Problem description: What is the number of lines below that contain the string "Leucine"? Give it and nothing else.

=== Raw data ===

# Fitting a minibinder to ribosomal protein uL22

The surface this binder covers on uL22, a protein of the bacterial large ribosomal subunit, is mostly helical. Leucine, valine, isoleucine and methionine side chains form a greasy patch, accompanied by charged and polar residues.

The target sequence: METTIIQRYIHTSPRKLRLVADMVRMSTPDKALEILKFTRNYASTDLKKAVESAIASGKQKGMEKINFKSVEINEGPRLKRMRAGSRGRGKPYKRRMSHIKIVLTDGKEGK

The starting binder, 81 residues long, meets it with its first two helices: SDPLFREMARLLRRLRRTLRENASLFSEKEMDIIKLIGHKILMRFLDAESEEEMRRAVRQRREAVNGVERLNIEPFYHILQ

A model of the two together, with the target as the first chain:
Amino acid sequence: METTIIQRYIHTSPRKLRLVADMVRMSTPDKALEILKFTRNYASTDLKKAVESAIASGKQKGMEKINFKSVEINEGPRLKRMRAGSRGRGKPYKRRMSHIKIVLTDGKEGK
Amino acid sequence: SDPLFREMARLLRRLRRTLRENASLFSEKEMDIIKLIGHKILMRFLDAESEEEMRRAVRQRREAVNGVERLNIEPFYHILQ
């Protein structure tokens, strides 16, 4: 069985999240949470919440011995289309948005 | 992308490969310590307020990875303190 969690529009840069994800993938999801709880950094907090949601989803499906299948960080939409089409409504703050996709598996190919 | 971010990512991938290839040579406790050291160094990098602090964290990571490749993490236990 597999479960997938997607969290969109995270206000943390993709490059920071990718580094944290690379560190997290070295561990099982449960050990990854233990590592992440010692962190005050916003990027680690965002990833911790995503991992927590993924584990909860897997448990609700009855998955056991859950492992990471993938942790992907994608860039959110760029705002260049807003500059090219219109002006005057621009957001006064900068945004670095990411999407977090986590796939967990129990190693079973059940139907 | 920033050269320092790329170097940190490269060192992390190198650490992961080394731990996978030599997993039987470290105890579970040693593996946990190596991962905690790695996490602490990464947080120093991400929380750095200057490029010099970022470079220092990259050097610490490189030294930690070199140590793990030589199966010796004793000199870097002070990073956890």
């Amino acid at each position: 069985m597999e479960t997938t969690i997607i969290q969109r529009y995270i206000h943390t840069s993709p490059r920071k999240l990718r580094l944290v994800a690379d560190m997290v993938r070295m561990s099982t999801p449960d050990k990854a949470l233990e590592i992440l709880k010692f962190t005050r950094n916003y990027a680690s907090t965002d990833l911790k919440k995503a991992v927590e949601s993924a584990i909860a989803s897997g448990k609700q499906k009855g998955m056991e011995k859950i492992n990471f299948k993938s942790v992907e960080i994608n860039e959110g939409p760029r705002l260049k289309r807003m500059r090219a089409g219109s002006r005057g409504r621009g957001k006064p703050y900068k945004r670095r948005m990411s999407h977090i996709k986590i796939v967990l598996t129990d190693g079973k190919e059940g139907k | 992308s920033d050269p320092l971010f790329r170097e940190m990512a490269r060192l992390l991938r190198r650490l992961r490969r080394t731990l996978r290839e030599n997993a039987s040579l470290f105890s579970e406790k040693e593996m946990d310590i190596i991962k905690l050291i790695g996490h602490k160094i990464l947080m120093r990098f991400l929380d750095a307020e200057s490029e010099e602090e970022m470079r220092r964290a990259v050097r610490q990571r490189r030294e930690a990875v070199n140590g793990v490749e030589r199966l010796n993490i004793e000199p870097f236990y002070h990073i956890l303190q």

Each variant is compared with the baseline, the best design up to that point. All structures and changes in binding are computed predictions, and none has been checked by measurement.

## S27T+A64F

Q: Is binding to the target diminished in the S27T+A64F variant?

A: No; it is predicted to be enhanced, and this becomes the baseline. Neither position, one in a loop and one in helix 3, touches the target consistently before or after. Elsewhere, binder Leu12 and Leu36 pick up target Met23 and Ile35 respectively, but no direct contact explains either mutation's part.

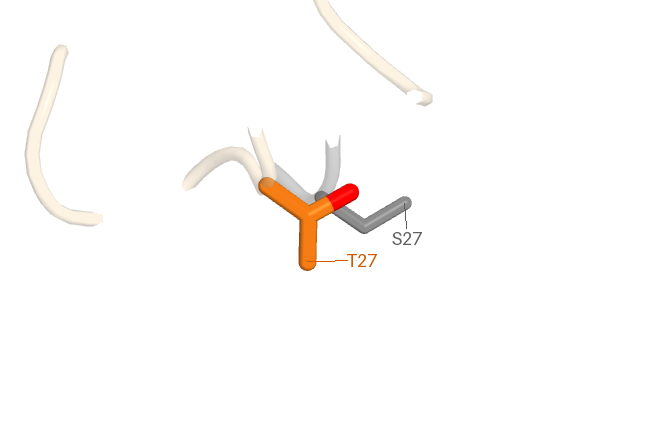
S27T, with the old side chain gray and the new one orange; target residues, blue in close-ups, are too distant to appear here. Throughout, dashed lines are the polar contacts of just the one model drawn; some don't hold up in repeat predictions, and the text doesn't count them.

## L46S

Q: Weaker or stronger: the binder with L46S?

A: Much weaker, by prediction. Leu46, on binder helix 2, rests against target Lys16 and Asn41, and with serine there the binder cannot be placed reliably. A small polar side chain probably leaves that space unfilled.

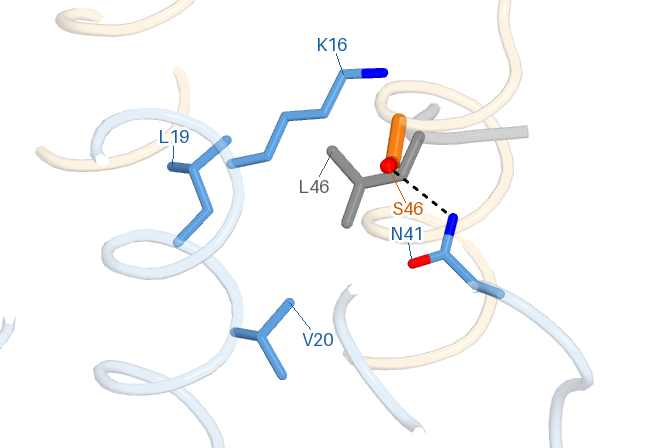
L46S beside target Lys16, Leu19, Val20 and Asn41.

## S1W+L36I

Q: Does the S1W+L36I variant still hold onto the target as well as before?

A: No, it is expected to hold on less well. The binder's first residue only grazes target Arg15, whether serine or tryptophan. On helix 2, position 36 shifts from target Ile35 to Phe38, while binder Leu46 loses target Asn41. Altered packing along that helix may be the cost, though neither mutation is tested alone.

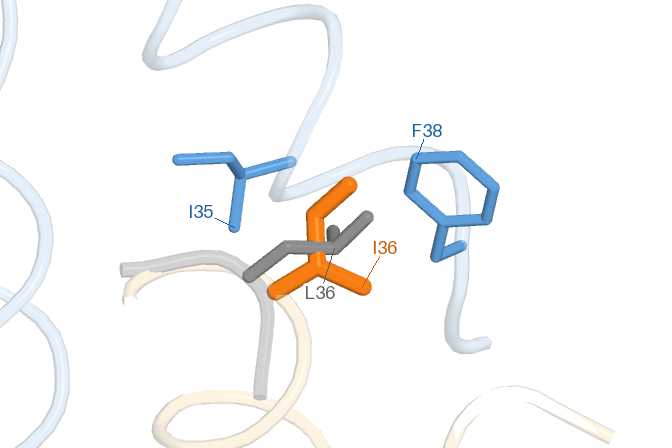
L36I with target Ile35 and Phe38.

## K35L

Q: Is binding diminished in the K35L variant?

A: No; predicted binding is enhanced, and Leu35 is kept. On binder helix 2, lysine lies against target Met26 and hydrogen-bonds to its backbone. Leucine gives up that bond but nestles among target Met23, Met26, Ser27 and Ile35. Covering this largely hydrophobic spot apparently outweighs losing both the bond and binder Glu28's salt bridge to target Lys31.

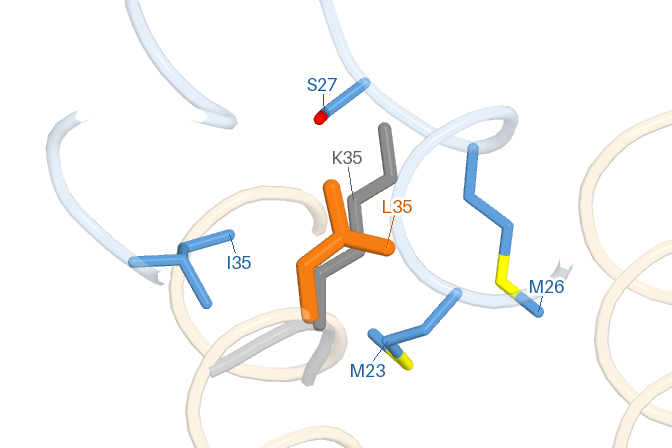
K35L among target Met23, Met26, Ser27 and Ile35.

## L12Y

===

Response for this exercise: 2